What is needed:
Everything from the line containing "Close-up of A86Y, with" down to the last line of the entries below must be transcribed exactly, and nothing else.

Provided records:
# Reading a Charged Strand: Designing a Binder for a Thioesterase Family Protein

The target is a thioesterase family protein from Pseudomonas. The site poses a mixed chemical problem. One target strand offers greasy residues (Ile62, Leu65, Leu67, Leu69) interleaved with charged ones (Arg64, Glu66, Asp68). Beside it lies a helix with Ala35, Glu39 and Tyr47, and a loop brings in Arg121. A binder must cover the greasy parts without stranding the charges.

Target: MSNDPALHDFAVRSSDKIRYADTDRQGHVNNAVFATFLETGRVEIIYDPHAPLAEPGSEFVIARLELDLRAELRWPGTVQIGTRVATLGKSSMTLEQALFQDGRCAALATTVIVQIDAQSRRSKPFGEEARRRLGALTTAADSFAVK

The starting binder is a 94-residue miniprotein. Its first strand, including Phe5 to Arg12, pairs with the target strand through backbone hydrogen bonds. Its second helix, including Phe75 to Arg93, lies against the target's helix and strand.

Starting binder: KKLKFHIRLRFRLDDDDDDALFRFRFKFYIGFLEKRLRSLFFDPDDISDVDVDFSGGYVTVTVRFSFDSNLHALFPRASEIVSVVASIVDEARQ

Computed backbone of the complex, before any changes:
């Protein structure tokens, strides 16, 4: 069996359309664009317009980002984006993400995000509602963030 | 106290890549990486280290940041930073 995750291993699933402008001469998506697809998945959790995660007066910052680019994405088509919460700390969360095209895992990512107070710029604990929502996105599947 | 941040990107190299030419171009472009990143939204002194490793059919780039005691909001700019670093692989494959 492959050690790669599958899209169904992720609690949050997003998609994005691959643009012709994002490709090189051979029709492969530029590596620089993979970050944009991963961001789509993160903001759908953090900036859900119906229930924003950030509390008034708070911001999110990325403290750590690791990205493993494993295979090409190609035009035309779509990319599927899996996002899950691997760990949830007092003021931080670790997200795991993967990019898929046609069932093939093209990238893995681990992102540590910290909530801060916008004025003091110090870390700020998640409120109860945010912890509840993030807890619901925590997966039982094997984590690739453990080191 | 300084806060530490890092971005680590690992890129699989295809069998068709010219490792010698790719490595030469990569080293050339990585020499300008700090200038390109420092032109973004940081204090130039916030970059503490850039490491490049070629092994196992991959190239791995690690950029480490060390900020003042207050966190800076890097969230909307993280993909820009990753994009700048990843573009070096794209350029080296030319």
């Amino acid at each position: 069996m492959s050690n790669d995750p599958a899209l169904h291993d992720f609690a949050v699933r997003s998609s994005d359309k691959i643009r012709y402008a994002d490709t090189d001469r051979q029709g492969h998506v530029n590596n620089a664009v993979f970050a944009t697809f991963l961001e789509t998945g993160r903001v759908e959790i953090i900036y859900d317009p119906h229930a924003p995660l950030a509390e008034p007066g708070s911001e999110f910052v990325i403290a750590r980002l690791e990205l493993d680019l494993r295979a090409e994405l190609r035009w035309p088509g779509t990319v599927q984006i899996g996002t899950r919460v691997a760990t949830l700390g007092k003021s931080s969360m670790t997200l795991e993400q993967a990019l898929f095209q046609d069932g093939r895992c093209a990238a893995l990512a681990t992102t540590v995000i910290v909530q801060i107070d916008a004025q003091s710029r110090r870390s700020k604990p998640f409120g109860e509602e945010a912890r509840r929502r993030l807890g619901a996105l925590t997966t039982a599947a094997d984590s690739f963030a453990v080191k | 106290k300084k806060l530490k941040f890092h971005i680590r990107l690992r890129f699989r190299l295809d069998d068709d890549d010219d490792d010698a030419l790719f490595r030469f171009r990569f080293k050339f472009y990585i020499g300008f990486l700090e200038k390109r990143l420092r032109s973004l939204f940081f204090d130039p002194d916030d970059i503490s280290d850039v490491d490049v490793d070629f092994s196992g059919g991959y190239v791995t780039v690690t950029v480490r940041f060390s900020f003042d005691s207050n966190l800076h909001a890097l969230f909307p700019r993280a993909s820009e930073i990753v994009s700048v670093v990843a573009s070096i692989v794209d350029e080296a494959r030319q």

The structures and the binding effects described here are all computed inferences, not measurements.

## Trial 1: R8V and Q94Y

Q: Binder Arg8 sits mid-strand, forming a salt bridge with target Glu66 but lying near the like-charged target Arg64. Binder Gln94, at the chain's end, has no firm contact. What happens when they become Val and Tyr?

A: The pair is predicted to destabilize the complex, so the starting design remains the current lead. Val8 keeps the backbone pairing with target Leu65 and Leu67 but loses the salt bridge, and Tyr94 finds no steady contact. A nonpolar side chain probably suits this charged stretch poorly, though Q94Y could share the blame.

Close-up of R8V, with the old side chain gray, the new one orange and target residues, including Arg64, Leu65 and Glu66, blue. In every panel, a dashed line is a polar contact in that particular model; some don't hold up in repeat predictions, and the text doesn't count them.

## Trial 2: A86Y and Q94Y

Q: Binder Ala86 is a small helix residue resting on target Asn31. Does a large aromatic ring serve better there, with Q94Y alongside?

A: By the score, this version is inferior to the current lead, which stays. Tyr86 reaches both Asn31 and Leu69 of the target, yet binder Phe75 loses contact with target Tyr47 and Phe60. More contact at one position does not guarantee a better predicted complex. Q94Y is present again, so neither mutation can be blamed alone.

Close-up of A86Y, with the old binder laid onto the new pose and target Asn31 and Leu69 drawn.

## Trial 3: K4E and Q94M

Finished exercise:
Close-up of A86Y, with the old binder laid onto the new pose and target Asn31 and Leu69 drawn.

## Trial 3: K4E and Q94M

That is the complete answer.